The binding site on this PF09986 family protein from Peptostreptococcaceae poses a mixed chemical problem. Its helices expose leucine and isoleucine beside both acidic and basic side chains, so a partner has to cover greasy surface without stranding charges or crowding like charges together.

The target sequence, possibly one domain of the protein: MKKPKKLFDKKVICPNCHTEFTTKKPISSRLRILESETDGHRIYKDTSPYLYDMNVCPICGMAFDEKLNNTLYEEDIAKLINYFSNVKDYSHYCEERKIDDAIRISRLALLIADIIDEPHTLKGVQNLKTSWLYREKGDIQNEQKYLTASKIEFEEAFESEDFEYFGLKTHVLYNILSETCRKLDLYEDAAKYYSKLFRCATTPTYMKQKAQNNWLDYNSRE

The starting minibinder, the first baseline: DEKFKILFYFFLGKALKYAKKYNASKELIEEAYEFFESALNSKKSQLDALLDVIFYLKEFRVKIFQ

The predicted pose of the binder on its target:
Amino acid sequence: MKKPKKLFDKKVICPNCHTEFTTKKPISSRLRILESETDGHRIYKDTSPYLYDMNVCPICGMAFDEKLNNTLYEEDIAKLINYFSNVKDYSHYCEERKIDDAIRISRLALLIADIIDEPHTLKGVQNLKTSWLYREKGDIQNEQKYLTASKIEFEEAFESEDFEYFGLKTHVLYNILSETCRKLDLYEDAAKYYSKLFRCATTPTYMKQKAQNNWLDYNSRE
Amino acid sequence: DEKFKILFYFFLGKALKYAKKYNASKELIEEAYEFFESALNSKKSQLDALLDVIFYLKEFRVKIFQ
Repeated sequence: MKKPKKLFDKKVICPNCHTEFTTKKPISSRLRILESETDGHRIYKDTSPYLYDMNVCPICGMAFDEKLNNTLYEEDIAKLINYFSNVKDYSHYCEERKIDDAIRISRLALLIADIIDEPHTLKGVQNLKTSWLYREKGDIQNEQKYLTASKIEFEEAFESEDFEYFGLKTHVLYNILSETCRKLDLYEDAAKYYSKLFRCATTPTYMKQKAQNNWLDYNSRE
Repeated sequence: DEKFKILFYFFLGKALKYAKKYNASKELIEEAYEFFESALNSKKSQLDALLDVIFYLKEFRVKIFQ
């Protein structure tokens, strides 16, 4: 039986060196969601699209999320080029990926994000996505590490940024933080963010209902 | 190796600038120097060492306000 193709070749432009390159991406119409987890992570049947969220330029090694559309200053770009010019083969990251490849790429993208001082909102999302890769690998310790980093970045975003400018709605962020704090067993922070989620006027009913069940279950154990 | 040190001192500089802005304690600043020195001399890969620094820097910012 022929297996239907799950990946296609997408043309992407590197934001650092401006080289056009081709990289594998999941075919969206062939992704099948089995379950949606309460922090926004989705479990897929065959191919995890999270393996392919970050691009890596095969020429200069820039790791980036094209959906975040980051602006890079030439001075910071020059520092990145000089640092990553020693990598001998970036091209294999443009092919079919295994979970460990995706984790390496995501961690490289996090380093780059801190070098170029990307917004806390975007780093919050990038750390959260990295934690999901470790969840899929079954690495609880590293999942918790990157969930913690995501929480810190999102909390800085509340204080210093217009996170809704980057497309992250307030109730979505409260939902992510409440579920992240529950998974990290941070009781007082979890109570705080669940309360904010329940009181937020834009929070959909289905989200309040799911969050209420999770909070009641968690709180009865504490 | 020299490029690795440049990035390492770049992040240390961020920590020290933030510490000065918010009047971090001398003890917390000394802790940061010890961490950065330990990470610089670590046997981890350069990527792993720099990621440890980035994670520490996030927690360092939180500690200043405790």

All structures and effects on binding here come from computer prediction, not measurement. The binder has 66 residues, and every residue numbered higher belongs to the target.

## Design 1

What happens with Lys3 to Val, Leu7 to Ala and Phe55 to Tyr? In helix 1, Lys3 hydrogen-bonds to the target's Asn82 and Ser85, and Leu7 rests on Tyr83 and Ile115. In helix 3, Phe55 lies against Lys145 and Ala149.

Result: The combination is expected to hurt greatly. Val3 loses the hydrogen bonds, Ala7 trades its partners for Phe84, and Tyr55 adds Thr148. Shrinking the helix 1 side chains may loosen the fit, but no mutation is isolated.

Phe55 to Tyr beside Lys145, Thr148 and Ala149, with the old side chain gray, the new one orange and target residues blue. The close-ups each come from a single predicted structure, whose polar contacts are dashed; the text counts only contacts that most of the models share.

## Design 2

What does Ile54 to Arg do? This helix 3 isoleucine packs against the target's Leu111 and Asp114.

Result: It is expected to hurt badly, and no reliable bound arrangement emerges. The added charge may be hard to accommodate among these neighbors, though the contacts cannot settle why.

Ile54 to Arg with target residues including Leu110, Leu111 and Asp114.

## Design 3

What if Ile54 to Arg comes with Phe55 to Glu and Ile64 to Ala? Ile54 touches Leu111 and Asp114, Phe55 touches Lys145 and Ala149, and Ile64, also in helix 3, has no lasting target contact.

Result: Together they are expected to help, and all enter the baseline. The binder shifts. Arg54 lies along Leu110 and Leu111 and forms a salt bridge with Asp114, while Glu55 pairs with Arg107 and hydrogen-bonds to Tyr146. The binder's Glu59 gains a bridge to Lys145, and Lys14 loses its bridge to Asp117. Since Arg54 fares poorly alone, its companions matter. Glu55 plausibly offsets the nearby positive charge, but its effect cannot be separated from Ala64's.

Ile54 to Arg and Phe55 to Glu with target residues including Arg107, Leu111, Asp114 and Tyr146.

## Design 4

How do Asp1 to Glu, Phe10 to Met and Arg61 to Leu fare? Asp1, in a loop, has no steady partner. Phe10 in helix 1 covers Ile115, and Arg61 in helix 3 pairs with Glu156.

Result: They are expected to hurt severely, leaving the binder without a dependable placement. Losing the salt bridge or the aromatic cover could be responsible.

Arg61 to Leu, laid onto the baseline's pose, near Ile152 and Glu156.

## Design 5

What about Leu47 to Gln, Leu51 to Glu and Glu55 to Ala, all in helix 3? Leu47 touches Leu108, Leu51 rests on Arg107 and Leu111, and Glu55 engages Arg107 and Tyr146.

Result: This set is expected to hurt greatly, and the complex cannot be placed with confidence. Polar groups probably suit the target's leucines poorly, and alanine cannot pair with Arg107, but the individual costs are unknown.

EXERCISE REQUIREMENTS: The lines to extract from the data above begin with the line containing "Result: They are" and end with the line containing "What about Leu47". Extract them exactly, including both.

ANSWER SECTION:
Result: They are expected to hurt severely, leaving the binder without a dependable placement. Losing the salt bridge or the aromatic cover could be responsible.

Arg61 to Leu, laid onto the baseline's pose, near Ile152 and Glu156.

## Design 5

What about Leu47 to Gln, Leu51 to Glu and Glu55 to Ala, all in helix 3? Leu47 touches Leu108, Leu51 rests on Arg107 and Leu111, and Glu55 engages Arg107 and Tyr146.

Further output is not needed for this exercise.